Every line below that has "formed" in it should be copied.
GIVEN RECORDS Block Start
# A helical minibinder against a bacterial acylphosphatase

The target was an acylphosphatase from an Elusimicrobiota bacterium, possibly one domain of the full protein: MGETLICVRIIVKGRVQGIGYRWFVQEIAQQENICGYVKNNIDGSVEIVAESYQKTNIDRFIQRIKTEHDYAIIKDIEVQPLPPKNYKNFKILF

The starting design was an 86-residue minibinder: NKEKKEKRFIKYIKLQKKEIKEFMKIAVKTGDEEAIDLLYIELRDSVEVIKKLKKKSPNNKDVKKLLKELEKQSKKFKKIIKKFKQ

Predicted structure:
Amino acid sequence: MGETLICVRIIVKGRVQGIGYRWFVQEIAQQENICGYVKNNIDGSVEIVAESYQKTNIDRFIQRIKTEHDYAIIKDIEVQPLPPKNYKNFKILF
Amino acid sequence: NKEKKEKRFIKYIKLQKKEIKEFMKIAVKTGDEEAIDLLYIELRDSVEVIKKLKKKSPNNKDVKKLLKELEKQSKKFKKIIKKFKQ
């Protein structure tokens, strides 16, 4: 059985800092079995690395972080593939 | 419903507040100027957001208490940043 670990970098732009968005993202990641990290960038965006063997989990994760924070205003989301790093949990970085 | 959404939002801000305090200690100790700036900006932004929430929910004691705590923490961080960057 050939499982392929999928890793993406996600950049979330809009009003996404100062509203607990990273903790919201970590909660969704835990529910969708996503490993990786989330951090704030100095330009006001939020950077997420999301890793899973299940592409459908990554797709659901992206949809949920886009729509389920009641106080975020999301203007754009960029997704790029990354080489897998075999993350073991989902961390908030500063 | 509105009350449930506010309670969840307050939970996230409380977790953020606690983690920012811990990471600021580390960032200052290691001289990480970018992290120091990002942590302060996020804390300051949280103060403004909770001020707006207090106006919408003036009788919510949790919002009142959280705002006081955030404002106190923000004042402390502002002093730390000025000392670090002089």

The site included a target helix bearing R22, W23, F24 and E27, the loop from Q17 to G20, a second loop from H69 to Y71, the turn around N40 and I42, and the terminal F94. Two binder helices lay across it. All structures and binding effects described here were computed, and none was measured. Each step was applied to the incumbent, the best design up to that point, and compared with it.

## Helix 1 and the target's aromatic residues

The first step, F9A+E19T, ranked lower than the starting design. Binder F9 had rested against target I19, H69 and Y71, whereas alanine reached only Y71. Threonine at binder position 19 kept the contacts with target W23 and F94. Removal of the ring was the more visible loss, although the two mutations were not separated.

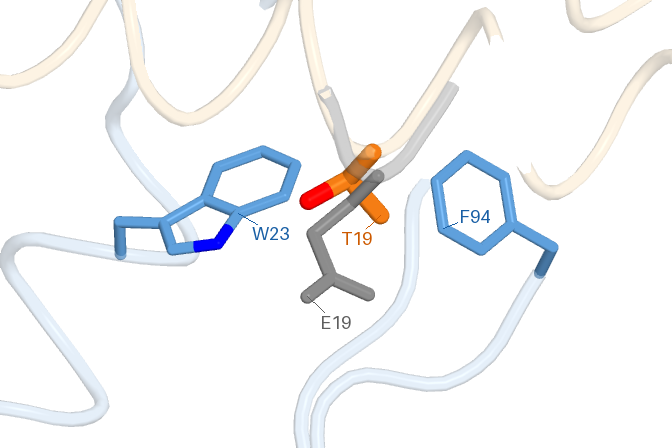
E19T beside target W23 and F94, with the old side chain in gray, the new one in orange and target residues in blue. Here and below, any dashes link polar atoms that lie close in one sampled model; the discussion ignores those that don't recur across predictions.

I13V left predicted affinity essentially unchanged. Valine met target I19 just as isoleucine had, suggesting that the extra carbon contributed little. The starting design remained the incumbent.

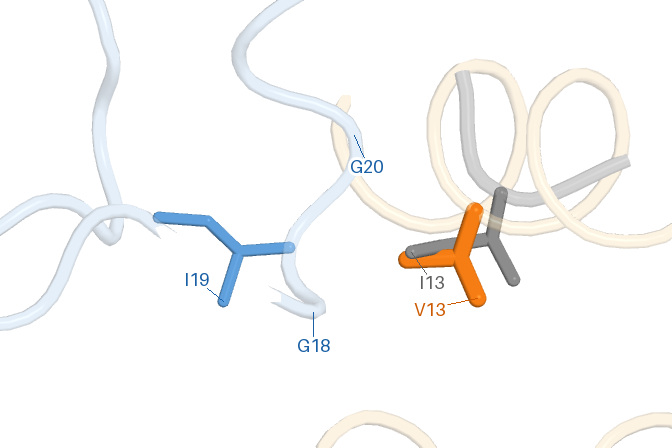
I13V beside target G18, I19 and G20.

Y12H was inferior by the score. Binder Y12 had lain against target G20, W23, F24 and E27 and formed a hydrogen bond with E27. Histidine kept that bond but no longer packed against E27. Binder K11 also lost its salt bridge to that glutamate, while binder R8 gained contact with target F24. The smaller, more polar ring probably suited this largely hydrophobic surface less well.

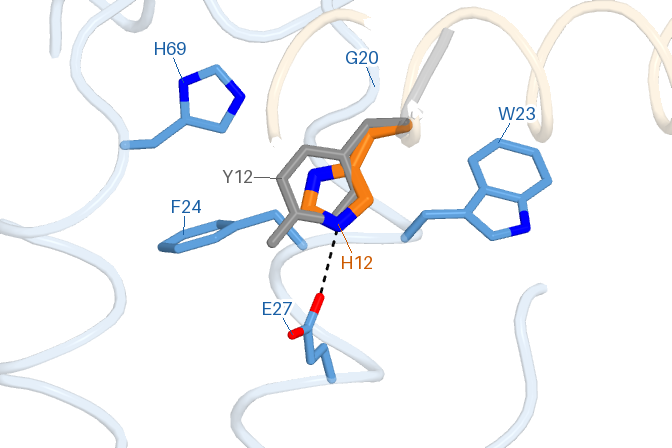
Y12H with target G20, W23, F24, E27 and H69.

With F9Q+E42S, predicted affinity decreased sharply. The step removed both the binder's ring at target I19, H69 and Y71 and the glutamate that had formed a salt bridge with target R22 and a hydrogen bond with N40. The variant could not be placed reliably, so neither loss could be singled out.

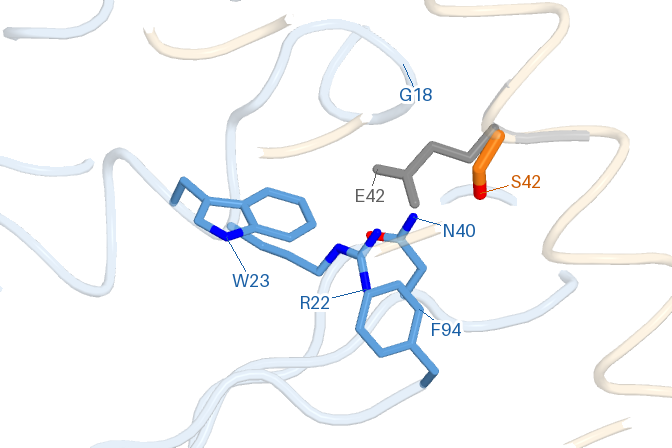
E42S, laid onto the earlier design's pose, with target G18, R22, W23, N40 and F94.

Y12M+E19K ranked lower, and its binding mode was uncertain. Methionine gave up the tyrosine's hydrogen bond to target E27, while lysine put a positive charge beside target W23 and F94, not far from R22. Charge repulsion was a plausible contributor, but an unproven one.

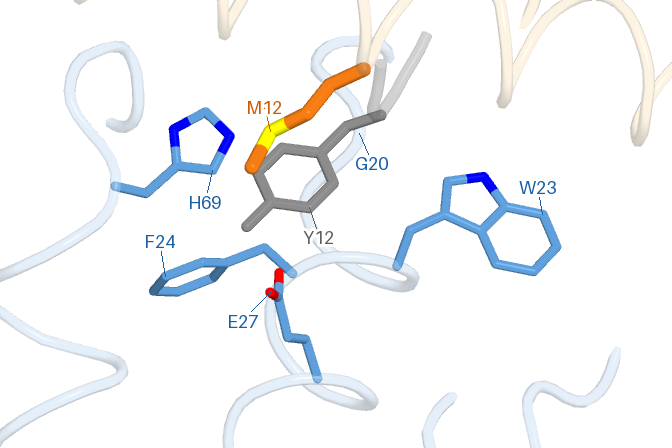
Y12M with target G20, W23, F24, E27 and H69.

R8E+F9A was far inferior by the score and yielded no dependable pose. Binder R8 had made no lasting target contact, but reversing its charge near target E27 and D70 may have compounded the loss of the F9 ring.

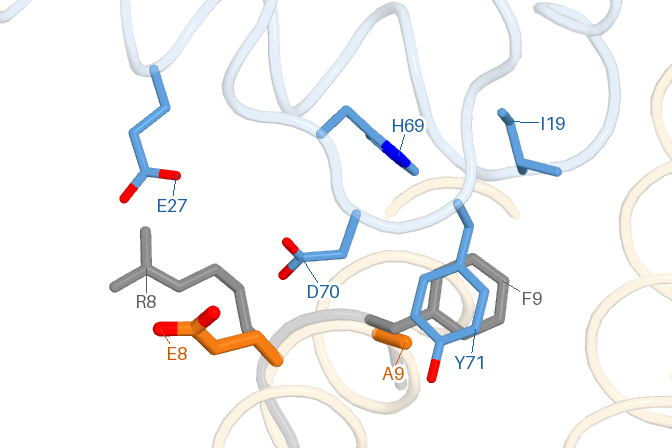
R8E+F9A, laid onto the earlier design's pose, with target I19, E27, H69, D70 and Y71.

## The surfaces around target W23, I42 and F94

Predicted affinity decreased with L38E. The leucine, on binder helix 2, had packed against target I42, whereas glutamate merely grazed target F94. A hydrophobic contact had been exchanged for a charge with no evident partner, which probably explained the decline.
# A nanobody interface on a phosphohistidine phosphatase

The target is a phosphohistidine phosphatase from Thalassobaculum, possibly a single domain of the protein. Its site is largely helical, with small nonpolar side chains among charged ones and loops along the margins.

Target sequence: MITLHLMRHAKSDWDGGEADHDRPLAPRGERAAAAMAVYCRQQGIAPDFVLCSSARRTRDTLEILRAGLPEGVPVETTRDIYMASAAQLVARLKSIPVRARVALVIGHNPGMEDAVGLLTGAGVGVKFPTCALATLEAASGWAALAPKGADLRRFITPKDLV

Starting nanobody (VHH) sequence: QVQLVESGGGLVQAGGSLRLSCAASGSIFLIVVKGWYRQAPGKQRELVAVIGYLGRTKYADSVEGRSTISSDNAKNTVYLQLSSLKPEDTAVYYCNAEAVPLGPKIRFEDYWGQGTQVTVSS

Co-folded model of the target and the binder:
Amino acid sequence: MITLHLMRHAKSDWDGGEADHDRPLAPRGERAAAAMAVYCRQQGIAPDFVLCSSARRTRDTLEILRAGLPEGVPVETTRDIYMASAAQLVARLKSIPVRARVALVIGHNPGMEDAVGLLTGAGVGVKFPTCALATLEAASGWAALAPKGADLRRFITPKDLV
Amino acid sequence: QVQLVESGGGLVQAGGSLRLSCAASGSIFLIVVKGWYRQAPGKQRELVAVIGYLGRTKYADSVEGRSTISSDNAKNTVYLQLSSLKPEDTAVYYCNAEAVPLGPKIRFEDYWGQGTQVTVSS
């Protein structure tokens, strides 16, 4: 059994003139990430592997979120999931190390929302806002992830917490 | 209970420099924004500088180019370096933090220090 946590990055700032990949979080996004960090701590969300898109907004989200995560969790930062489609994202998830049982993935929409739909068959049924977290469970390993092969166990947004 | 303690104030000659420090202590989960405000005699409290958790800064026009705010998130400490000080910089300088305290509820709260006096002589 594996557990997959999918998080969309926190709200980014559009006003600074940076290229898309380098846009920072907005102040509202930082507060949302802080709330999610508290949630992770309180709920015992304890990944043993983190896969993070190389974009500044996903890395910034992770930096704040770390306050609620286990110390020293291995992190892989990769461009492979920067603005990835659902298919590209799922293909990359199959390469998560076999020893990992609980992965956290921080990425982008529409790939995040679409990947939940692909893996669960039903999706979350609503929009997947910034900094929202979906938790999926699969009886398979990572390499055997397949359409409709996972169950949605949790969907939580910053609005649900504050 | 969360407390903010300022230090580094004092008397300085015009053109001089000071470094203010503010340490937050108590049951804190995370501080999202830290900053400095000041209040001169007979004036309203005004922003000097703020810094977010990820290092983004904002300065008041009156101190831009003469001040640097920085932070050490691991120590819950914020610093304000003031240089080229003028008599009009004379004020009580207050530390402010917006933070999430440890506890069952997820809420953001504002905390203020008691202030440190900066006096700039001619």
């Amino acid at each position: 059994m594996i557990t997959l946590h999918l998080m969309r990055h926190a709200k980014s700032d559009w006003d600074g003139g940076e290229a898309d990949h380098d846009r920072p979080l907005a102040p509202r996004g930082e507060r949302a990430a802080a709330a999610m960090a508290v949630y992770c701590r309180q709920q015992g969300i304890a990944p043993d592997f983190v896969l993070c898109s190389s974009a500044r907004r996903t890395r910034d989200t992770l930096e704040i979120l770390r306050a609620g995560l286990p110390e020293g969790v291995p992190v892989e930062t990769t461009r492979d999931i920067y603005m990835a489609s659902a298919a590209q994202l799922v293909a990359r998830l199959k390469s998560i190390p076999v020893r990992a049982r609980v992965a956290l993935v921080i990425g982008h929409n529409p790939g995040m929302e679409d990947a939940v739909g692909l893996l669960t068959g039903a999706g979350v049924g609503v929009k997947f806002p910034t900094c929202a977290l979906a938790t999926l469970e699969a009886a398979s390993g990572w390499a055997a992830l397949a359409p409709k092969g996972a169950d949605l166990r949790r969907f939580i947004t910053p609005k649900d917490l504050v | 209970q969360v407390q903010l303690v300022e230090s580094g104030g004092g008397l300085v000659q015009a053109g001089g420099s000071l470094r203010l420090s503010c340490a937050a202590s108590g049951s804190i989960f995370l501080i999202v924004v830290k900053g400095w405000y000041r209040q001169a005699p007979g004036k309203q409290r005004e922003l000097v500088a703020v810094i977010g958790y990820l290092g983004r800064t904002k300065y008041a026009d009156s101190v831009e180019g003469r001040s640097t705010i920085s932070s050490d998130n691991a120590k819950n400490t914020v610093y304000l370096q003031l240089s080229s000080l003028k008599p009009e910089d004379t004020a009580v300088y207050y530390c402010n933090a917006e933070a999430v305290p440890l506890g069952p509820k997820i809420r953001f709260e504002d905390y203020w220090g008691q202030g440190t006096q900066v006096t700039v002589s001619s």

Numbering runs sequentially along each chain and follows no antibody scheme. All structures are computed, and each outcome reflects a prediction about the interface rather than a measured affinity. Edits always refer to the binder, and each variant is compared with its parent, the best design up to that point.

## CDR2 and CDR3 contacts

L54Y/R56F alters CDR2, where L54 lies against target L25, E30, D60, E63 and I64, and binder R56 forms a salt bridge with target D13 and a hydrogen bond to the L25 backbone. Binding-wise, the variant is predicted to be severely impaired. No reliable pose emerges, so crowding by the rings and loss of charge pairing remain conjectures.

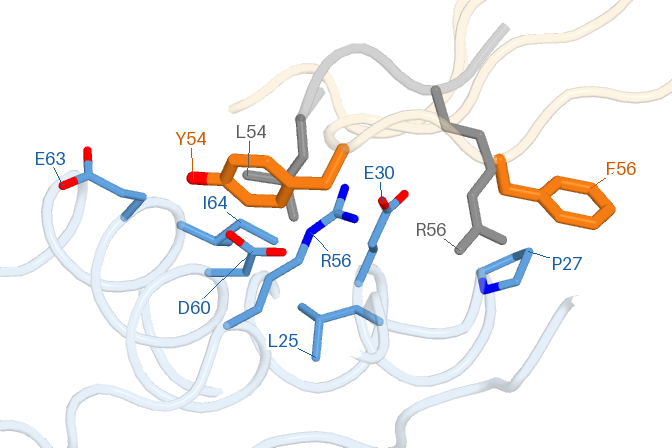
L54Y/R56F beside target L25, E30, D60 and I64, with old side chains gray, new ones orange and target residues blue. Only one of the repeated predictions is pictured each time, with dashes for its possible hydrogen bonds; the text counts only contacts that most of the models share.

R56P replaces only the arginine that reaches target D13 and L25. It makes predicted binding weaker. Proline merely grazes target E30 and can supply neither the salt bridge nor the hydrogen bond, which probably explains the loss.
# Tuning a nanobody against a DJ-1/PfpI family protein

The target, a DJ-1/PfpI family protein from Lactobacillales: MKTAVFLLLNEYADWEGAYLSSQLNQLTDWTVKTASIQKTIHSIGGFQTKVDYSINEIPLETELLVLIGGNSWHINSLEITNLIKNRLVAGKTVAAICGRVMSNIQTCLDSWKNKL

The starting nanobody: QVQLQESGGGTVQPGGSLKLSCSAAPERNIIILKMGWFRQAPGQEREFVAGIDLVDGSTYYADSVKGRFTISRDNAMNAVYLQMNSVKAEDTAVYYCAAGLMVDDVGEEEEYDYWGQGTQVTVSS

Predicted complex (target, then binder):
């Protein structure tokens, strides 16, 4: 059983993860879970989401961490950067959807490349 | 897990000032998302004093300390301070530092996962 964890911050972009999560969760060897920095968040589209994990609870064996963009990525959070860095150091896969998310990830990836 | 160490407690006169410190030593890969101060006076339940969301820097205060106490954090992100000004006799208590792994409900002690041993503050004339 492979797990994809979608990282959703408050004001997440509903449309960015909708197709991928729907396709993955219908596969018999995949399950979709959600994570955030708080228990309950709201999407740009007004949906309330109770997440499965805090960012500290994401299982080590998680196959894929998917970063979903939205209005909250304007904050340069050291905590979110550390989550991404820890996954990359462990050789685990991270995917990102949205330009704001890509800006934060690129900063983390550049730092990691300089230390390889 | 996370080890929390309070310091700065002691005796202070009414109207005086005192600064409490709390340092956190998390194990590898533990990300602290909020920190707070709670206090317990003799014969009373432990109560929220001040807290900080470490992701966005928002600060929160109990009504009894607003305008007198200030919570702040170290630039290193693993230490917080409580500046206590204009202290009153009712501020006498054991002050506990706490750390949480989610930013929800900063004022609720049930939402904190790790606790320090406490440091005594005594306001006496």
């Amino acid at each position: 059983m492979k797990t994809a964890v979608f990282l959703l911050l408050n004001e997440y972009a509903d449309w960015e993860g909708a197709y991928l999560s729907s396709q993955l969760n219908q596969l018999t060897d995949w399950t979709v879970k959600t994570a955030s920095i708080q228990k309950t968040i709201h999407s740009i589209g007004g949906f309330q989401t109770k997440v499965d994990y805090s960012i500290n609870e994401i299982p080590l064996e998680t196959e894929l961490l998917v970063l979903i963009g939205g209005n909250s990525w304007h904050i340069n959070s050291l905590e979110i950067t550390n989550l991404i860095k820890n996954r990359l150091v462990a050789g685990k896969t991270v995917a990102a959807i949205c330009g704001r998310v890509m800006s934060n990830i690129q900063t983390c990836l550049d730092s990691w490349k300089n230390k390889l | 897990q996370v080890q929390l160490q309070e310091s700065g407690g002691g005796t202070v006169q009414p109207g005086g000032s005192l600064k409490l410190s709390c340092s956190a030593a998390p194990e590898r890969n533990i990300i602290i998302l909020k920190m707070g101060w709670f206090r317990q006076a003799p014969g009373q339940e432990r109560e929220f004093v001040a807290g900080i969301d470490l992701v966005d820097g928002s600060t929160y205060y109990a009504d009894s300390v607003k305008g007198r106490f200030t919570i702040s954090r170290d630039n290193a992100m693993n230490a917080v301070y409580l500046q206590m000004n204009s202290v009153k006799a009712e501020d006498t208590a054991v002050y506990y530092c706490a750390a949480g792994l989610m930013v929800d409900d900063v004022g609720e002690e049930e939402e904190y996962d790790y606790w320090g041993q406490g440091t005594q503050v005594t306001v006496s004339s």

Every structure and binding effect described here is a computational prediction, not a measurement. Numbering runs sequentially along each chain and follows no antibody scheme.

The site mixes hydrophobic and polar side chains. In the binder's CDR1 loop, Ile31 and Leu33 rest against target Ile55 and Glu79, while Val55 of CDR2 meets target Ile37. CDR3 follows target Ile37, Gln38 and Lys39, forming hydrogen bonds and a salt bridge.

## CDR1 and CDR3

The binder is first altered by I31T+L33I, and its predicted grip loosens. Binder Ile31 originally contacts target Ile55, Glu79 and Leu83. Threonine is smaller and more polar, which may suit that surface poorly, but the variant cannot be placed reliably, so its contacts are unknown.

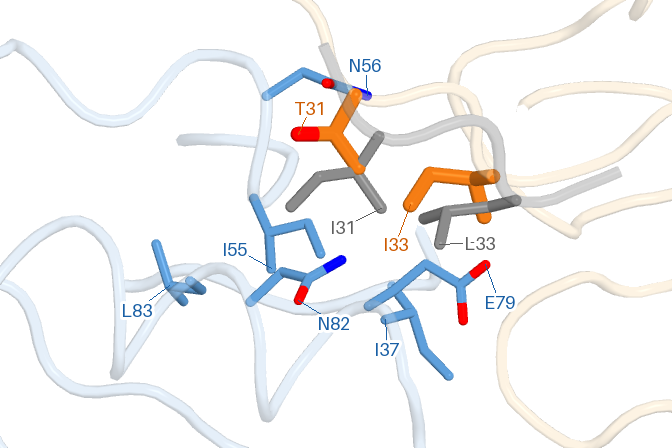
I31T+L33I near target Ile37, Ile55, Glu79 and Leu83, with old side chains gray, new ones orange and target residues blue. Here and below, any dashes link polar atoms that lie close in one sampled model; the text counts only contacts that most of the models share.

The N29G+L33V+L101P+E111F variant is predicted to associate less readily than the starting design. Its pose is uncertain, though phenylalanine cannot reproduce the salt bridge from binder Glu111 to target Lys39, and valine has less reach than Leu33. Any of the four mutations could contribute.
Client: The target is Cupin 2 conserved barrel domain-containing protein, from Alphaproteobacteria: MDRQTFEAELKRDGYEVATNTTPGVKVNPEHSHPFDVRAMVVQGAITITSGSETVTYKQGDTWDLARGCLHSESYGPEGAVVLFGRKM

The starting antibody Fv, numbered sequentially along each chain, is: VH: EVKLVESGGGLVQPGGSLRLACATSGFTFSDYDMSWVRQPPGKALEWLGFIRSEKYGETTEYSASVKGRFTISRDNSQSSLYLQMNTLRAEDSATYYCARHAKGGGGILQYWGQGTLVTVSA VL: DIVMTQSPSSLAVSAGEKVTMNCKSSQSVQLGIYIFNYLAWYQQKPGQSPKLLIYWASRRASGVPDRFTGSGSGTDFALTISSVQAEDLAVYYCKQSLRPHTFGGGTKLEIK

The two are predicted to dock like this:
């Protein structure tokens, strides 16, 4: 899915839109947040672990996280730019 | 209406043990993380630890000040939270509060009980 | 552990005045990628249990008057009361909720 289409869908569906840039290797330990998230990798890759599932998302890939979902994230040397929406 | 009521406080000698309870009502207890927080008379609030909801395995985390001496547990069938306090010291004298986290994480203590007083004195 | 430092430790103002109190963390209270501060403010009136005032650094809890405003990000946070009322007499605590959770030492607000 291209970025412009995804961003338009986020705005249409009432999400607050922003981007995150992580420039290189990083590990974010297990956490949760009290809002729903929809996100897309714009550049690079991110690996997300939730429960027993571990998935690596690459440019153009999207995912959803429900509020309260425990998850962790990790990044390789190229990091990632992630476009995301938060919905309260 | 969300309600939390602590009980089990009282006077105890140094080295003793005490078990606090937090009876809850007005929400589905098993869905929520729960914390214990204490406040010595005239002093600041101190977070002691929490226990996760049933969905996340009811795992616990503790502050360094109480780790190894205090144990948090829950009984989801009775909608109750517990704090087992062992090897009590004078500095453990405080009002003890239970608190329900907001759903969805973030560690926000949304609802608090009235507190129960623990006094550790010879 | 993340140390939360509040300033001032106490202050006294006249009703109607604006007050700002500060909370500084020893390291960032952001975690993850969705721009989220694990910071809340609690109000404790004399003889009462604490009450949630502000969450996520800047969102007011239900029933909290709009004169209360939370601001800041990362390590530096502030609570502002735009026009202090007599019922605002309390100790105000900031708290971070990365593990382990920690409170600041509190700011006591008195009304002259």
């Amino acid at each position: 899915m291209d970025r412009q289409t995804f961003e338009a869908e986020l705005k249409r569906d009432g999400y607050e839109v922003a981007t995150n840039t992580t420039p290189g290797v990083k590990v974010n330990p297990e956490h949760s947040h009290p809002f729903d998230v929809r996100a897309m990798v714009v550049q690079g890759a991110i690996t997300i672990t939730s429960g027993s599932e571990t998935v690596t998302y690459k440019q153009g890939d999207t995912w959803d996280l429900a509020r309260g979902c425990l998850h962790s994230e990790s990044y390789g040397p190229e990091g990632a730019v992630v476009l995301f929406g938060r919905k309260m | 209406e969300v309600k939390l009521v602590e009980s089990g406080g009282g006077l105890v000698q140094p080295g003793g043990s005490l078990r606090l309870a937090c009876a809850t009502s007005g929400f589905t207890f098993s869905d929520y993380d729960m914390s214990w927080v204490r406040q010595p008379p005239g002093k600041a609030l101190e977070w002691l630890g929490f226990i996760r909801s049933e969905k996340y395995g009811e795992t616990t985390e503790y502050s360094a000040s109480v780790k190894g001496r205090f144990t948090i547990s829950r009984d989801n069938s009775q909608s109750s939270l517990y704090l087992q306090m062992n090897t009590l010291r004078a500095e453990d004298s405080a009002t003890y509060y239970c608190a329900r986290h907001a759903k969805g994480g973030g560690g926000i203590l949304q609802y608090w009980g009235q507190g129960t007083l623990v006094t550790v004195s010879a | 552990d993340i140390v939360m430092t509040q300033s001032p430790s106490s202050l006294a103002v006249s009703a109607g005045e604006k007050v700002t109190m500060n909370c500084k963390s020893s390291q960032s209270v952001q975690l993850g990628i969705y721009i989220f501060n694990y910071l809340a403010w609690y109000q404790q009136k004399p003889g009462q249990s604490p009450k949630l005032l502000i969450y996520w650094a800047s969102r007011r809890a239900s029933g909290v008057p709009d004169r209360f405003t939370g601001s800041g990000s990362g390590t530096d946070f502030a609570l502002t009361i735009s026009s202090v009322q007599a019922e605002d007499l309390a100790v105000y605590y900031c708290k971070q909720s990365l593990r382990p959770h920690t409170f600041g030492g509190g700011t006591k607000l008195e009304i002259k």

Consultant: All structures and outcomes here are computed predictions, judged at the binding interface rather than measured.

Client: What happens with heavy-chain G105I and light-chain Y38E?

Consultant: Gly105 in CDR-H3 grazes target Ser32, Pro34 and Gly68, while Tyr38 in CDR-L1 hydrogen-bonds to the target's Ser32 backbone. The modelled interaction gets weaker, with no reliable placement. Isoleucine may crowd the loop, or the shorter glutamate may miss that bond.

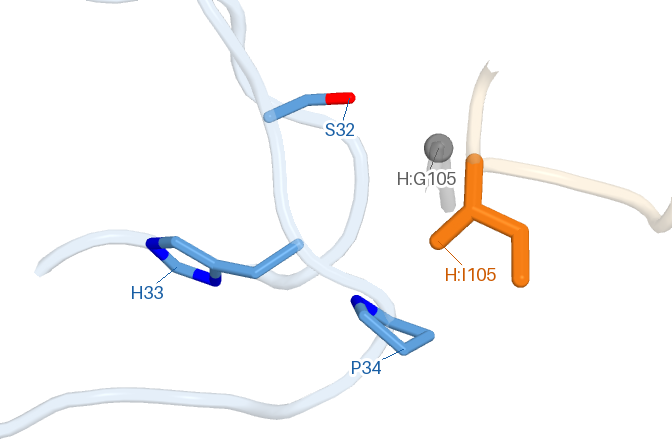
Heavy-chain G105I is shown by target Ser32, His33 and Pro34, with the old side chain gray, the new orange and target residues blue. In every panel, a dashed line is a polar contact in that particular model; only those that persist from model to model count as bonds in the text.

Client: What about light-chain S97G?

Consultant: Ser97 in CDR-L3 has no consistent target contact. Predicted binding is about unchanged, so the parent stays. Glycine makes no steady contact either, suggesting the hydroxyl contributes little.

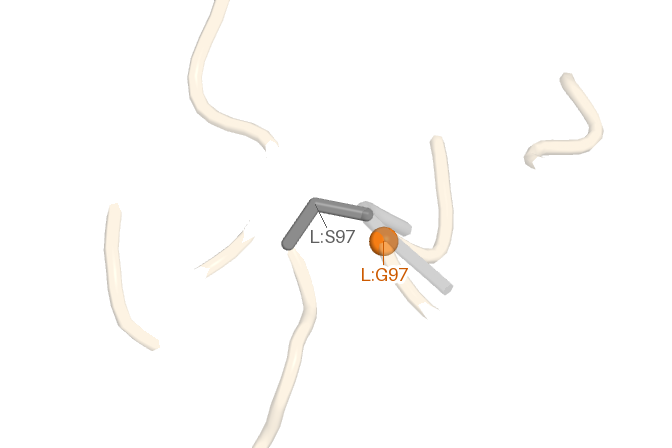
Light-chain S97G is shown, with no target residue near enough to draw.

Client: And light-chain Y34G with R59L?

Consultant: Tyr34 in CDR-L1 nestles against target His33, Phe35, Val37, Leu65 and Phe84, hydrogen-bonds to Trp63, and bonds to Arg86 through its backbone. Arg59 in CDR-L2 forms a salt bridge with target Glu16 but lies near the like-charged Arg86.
GIVEN RECORDS Block End
- OUTPUT OF THE TASK:
Y12H was inferior by the score. Binder Y12 had lain against target G20, W23, F24 and E27 and formed a hydrogen bond with E27. Histidine kept that bond but no longer packed against E27. Binder K11 also lost its salt bridge to that glutamate, while binder R8 gained contact with target F24. The smaller, more polar ring probably suited this largely hydrophobic surface less well.
With F9Q+E42S, predicted affinity decreased sharply. The step removed both the binder's ring at target I19, H69 and Y71 and the glutamate that had formed a salt bridge with target R22 and a hydrogen bond with N40. The variant could not be placed reliably, so neither loss could be singled out.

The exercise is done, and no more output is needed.